As I did this, I realized that my chapter breaks are in all the wrong places. Not only are most of the beginning chapters way too short, but the breaks just didn’t feel natural. I decided to rearrange them.
At first, I thought it would be easy, but after an hour of trying to figure it out, I realized that it was a lot harder than I’d thought.
Then, I remembered what Brandon Sanderson taught in English 318: chaptes are like miniature stories in themselves, where each one has a beginning, middle, and ending that leads to the next chapter.
Once I starting thinking of it this way, I was able to organize things in a workable pattern. While the story progresses at a steady pace throughout the book, each chapter is organized around a common theme. The chapter begins with an issue or problem, and ends when that problem either is solved or totally spins out of control.
For example:
Chapter one begins and ends with Ian’s unease about setting his feet on the surface of a planet since he was six years old. His ship, the Avion-45, gets hit by some kind of futuristic EMP and the captain decides to abandon ship. The central issue is Ian’s fear of going planetside–a fear that he doesn’t understand.
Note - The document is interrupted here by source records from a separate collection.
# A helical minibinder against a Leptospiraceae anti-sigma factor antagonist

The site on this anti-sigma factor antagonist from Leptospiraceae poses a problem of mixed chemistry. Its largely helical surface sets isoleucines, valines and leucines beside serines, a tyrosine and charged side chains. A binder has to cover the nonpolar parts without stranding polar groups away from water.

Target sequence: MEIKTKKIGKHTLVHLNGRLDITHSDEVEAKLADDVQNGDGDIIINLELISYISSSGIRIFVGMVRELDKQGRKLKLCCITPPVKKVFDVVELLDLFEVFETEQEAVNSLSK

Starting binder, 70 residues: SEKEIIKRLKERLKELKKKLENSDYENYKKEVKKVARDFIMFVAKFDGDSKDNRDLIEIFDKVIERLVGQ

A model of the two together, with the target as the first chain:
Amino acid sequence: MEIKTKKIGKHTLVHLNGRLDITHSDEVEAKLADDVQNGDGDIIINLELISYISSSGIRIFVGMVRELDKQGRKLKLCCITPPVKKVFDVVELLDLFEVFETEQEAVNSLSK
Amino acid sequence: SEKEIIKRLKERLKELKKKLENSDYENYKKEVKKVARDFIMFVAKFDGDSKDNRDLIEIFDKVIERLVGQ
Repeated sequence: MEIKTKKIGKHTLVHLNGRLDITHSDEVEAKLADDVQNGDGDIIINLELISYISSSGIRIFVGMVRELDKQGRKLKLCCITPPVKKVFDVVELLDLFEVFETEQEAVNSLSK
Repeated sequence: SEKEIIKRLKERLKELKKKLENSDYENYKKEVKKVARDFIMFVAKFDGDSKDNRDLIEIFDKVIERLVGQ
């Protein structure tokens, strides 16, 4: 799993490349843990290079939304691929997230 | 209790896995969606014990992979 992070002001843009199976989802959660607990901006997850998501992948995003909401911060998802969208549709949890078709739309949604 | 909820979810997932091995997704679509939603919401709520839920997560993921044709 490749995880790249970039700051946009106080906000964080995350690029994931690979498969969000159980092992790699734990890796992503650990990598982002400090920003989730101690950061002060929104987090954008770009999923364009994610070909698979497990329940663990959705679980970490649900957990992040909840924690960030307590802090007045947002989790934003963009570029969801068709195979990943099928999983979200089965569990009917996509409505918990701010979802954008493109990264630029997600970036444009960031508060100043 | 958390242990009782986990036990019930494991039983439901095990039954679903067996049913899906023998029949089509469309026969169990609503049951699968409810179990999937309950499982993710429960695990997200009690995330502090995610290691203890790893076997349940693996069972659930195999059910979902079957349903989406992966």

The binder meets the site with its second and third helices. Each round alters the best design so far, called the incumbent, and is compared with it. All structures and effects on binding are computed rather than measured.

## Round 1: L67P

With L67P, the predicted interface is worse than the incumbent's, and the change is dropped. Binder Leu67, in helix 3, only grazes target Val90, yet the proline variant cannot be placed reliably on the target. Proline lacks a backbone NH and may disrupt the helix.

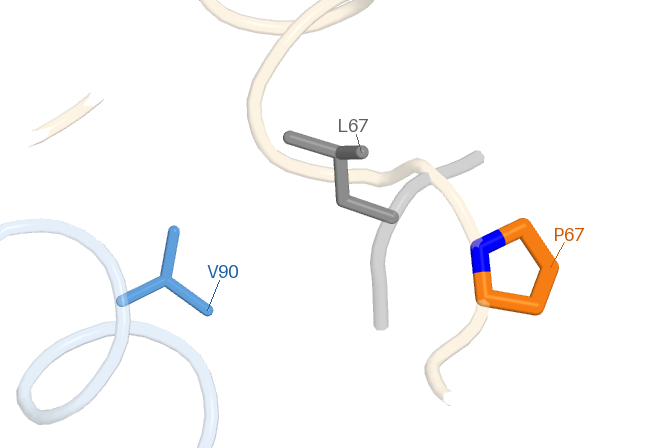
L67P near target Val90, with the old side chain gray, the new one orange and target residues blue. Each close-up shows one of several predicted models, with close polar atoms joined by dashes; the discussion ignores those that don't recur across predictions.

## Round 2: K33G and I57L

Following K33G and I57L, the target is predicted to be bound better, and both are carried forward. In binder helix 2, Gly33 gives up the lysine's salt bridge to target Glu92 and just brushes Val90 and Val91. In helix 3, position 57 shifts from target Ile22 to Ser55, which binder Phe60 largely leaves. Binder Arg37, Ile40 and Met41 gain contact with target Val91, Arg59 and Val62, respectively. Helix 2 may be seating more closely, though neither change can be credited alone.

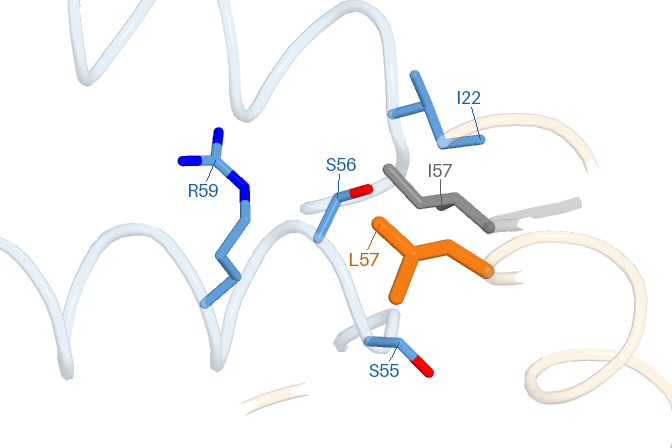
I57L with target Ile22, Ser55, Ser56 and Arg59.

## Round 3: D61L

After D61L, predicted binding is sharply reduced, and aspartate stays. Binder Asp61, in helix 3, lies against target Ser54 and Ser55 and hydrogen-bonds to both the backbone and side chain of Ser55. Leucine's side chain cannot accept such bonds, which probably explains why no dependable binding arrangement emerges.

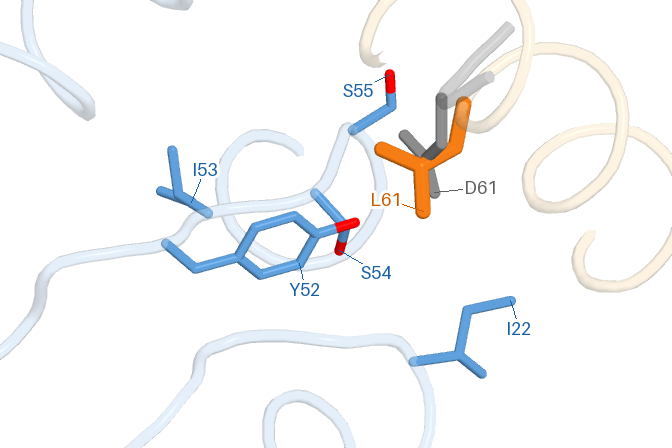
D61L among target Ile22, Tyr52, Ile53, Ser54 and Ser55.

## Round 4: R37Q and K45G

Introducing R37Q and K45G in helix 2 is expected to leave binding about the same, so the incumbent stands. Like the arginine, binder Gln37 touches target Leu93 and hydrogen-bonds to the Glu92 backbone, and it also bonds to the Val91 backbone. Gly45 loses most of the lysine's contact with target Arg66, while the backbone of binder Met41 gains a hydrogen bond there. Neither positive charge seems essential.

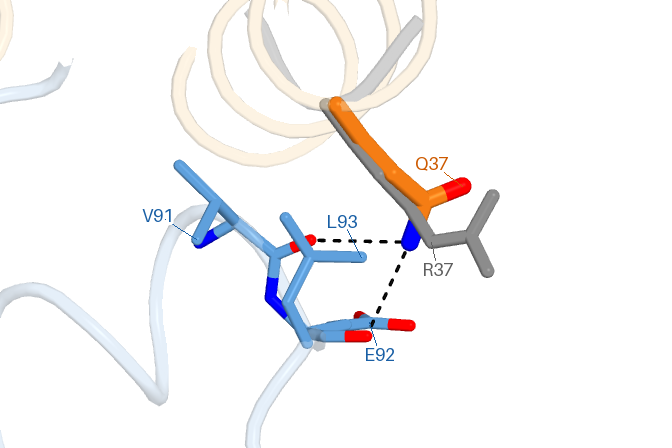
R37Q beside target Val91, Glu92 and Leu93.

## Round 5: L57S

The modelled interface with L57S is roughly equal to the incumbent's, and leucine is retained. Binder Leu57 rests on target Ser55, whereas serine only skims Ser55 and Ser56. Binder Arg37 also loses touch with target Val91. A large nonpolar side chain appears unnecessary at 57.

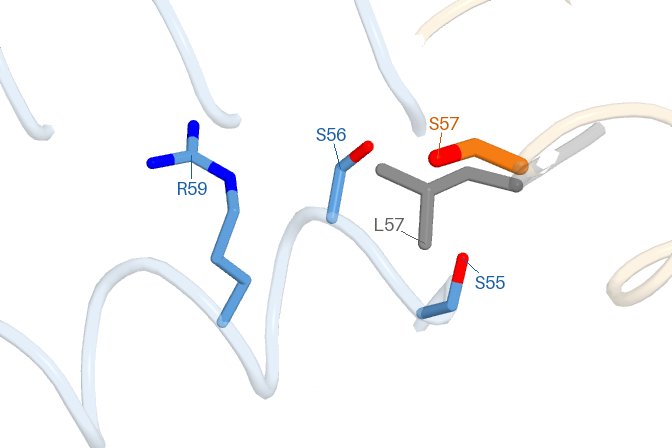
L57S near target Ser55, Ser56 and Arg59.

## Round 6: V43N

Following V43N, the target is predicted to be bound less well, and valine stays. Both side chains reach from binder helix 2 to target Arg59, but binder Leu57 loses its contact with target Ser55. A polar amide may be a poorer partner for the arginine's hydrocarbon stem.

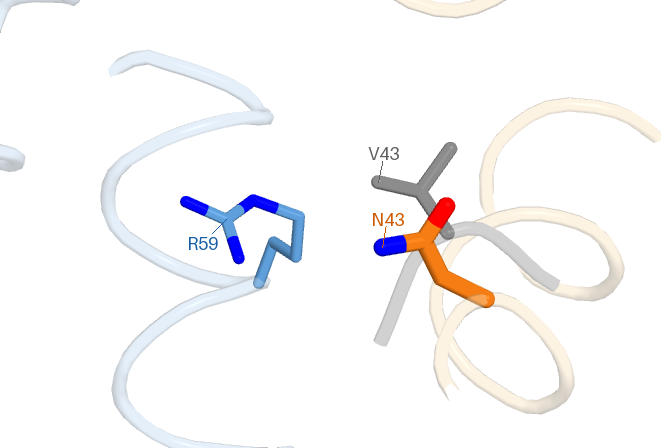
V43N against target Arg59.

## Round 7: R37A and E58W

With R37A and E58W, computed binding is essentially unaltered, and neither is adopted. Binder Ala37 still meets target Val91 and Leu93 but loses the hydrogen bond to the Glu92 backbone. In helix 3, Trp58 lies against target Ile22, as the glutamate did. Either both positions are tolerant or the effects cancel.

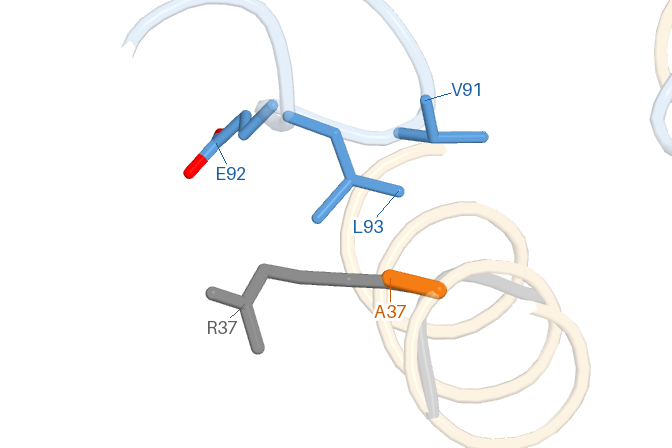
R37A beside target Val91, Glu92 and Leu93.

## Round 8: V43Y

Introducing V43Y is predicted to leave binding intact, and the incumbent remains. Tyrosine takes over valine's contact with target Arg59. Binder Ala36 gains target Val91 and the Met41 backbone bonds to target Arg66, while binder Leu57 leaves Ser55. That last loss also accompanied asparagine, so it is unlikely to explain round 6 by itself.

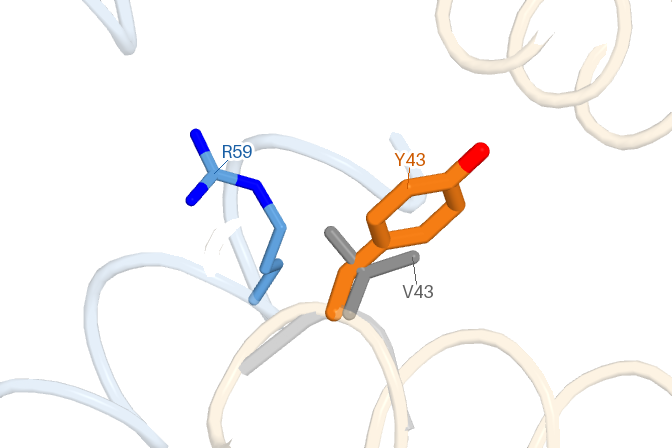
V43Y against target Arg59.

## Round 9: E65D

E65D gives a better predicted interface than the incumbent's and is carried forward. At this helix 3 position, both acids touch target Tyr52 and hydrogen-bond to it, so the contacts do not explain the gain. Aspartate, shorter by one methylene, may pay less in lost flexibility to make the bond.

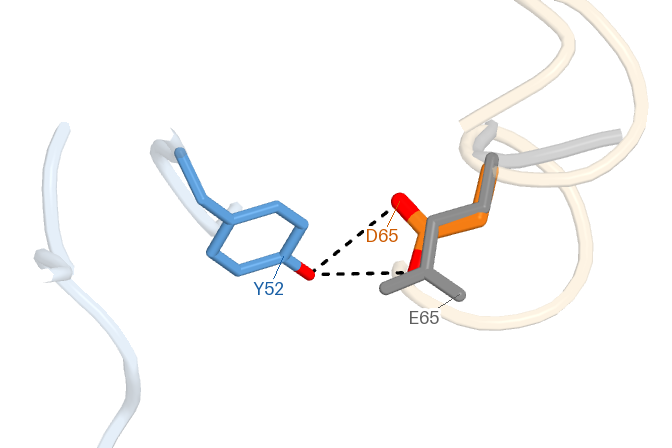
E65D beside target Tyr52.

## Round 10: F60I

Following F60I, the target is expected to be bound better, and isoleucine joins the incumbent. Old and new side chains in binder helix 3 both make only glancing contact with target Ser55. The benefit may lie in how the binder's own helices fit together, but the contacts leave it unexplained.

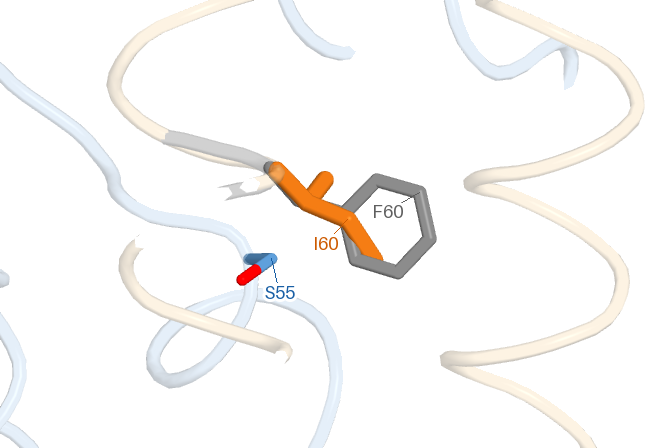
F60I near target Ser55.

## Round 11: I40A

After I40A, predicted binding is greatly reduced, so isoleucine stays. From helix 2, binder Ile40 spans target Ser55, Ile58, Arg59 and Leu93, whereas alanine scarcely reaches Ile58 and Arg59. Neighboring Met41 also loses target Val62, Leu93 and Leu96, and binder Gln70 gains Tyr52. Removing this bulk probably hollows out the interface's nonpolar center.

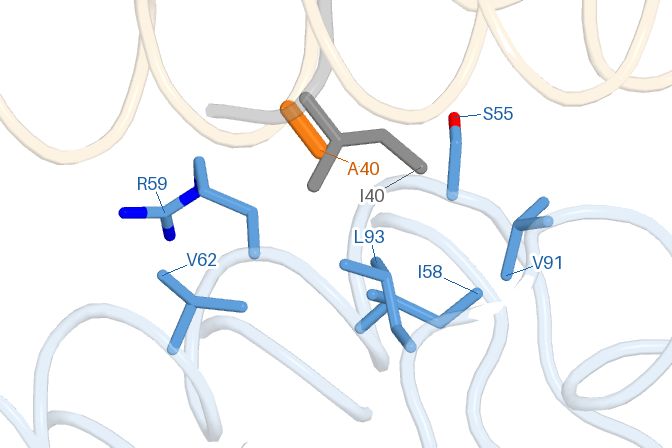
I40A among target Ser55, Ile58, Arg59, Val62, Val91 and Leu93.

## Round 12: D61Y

Chapter two begins with the crew loading onto the escape pods to make an emergency landing on the planet. There is an accident, and Ian’s pod gets separated from the rest of the crew. Ian, with Melinda and Ben, crash land in a desert. The chapter ends with the bandit attack, with Ben and Melinda wounded and possibly dead. The central problem is that Ian is progressively separated from his peers, and it gets worse right up to the end.
Chapter three introduces Leila, a princess kidnapped by the bandits and abused by their women. They send her out to investigate the battlefield, and she meets up with Ian. She manipulates the situation so that the bandit women think that Ian has rescued her and subjugated them. The main problem is Leila’s subjugation by the bandits, and the chapter ends with her successfully turning the tables on them.
Etc etc.
So then I used this way of thinking to outline the next chapter that I need to revise. As I wrote it out, scene by scene, I realized that the best way to develop the central focus of that chapter was to combine two events into one and reorganize how I did the perspectives. Not only would that shorten the chapter, but it would also make it less choppy and more straightforward. It would also build the suspense a lot better.
So now, even though I know that I have a ton of work to do to rewrite that chapter, I’m stoked to dive into it because I know what I’m doing. If I keep to this method, I think that the second draft will be much stronger than it otherwise would have been.
Oh, and I decided to revise my goals a bit. Here are some daily goals that I think I can actually accomplish:
- Revise at least six pages of The Phoenix of Nova Terra.
- Write at least 500 words in Hero in Exile OR write a wikidpad article about some aspect of the story universe.
These are goals that I feel I can actually accomplish on a daily basis. And if I think I can accomplish them, I’m sure I will.
What I really need is to keep my mind in both stories at the same time. That’s the real challenge. But if I want to write professionally, that’s a skill that I’m going to need.
Finally, here’s something cool a friend of mine just showed me. If your Meyers Briggs personality type is INTP (or if you have a significant other whose personality type is INTP), this might interest you. It’s just so hilarious that a bunch of INTPs got together and made a website devoted to their personality type. If any of the sixteen types were to do it, it would definitely be them.